_Task objective_. Give the data again in full, exactly as written below.

■ ■ ■

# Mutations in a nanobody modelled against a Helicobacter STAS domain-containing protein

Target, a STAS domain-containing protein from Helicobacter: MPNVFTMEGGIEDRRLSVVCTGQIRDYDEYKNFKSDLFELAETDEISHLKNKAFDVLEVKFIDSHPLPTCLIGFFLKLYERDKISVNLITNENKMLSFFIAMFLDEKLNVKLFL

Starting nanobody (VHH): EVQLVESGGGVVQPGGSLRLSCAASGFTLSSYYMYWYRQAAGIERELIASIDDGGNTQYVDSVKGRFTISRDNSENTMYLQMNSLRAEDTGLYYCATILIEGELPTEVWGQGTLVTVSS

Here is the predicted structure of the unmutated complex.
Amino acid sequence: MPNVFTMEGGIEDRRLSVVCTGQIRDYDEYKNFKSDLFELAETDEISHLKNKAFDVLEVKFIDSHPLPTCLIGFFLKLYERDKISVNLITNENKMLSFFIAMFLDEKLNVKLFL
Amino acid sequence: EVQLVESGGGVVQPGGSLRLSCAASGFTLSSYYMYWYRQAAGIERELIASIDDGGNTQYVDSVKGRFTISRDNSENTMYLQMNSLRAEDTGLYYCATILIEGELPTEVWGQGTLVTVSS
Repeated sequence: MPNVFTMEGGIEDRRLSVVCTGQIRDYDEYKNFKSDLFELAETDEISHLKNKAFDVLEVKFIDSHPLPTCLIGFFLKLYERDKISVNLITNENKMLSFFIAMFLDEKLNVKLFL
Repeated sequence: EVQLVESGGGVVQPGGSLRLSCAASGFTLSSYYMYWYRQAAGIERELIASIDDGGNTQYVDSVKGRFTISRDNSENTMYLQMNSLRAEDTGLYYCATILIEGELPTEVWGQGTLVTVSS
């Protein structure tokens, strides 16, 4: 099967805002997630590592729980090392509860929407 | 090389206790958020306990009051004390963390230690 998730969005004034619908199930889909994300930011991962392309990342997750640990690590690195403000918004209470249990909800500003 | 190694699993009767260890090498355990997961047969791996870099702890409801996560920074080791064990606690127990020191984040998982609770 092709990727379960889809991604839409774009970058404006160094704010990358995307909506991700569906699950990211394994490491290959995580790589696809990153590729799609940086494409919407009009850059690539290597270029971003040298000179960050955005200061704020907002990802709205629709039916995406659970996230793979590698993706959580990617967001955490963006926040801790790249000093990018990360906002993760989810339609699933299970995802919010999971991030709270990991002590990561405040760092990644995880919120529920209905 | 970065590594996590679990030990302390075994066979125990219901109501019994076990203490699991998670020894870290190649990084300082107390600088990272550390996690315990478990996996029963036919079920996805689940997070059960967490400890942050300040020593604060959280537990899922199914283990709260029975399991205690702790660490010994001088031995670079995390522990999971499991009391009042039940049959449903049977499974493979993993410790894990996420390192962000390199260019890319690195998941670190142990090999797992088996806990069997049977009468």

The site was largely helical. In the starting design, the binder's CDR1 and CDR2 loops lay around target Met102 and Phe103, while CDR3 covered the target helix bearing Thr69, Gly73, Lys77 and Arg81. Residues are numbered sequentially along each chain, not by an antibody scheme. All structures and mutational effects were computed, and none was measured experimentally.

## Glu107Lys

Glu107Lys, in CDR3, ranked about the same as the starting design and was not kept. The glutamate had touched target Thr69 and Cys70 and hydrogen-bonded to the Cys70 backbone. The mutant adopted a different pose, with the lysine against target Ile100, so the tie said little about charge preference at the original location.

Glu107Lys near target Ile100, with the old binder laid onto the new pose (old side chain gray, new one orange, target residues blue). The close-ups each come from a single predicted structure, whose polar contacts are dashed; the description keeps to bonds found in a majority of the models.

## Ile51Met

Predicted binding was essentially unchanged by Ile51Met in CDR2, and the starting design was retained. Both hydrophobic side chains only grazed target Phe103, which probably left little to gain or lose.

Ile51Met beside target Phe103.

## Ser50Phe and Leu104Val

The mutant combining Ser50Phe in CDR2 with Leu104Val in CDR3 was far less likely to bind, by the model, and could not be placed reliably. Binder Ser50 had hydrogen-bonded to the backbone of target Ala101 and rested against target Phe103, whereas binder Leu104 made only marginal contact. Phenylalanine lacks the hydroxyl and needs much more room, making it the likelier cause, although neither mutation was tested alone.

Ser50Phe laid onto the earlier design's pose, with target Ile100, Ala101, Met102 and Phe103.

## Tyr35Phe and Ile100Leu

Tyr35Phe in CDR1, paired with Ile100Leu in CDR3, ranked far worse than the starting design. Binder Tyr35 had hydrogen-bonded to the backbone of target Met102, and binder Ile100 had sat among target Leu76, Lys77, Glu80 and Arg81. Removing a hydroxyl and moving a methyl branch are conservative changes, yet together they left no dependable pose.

■ ■ ■

_Exercise result_.
# Mutations in a nanobody modelled against a Helicobacter STAS domain-containing protein

Target, a STAS domain-containing protein from Helicobacter: MPNVFTMEGGIEDRRLSVVCTGQIRDYDEYKNFKSDLFELAETDEISHLKNKAFDVLEVKFIDSHPLPTCLIGFFLKLYERDKISVNLITNENKMLSFFIAMFLDEKLNVKLFL

Starting nanobody (VHH): EVQLVESGGGVVQPGGSLRLSCAASGFTLSSYYMYWYRQAAGIERELIASIDDGGNTQYVDSVKGRFTISRDNSENTMYLQMNSLRAEDTGLYYCATILIEGELPTEVWGQGTLVTVSS

Here is the predicted structure of the unmutated complex.
Amino acid sequence: MPNVFTMEGGIEDRRLSVVCTGQIRDYDEYKNFKSDLFELAETDEISHLKNKAFDVLEVKFIDSHPLPTCLIGFFLKLYERDKISVNLITNENKMLSFFIAMFLDEKLNVKLFL
Amino acid sequence: EVQLVESGGGVVQPGGSLRLSCAASGFTLSSYYMYWYRQAAGIERELIASIDDGGNTQYVDSVKGRFTISRDNSENTMYLQMNSLRAEDTGLYYCATILIEGELPTEVWGQGTLVTVSS
Repeated sequence: MPNVFTMEGGIEDRRLSVVCTGQIRDYDEYKNFKSDLFELAETDEISHLKNKAFDVLEVKFIDSHPLPTCLIGFFLKLYERDKISVNLITNENKMLSFFIAMFLDEKLNVKLFL
Repeated sequence: EVQLVESGGGVVQPGGSLRLSCAASGFTLSSYYMYWYRQAAGIERELIASIDDGGNTQYVDSVKGRFTISRDNSENTMYLQMNSLRAEDTGLYYCATILIEGELPTEVWGQGTLVTVSS
């Protein structure tokens, strides 16, 4: 099967805002997630590592729980090392509860929407 | 090389206790958020306990009051004390963390230690 998730969005004034619908199930889909994300930011991962392309990342997750640990690590690195403000918004209470249990909800500003 | 190694699993009767260890090498355990997961047969791996870099702890409801996560920074080791064990606690127990020191984040998982609770 092709990727379960889809991604839409774009970058404006160094704010990358995307909506991700569906699950990211394994490491290959995580790589696809990153590729799609940086494409919407009009850059690539290597270029971003040298000179960050955005200061704020907002990802709205629709039916995406659970996230793979590698993706959580990617967001955490963006926040801790790249000093990018990360906002993760989810339609699933299970995802919010999971991030709270990991002590990561405040760092990644995880919120529920209905 | 970065590594996590679990030990302390075994066979125990219901109501019994076990203490699991998670020894870290190649990084300082107390600088990272550390996690315990478990996996029963036919079920996805689940997070059960967490400890942050300040020593604060959280537990899922199914283990709260029975399991205690702790660490010994001088031995670079995390522990999971499991009391009042039940049959449903049977499974493979993993410790894990996420390192962000390199260019890319690195998941670190142990090999797992088996806990069997049977009468």

The site was largely helical. In the starting design, the binder's CDR1 and CDR2 loops lay around target Met102 and Phe103, while CDR3 covered the target helix bearing Thr69, Gly73, Lys77 and Arg81. Residues are numbered sequentially along each chain, not by an antibody scheme. All structures and mutational effects were computed, and none was measured experimentally.

## Glu107Lys

Glu107Lys, in CDR3, ranked about the same as the starting design and was not kept. The glutamate had touched target Thr69 and Cys70 and hydrogen-bonded to the Cys70 backbone. The mutant adopted a different pose, with the lysine against target Ile100, so the tie said little about charge preference at the original location.

Glu107Lys near target Ile100, with the old binder laid onto the new pose (old side chain gray, new one orange, target residues blue). The close-ups each come from a single predicted structure, whose polar contacts are dashed; the description keeps to bonds found in a majority of the models.

## Ile51Met

Predicted binding was essentially unchanged by Ile51Met in CDR2, and the starting design was retained. Both hydrophobic side chains only grazed target Phe103, which probably left little to gain or lose.

Ile51Met beside target Phe103.

## Ser50Phe and Leu104Val

The mutant combining Ser50Phe in CDR2 with Leu104Val in CDR3 was far less likely to bind, by the model, and could not be placed reliably. Binder Ser50 had hydrogen-bonded to the backbone of target Ala101 and rested against target Phe103, whereas binder Leu104 made only marginal contact. Phenylalanine lacks the hydroxyl and needs much more room, making it the likelier cause, although neither mutation was tested alone.

Ser50Phe laid onto the earlier design's pose, with target Ile100, Ala101, Met102 and Phe103.

## Tyr35Phe and Ile100Leu

Tyr35Phe in CDR1, paired with Ile100Leu in CDR3, ranked far worse than the starting design. Binder Tyr35 had hydrogen-bonded to the backbone of target Met102, and binder Ile100 had sat among target Leu76, Lys77, Glu80 and Arg81. Removing a hydroxyl and moving a methyl branch are conservative changes, yet together they left no dependable pose.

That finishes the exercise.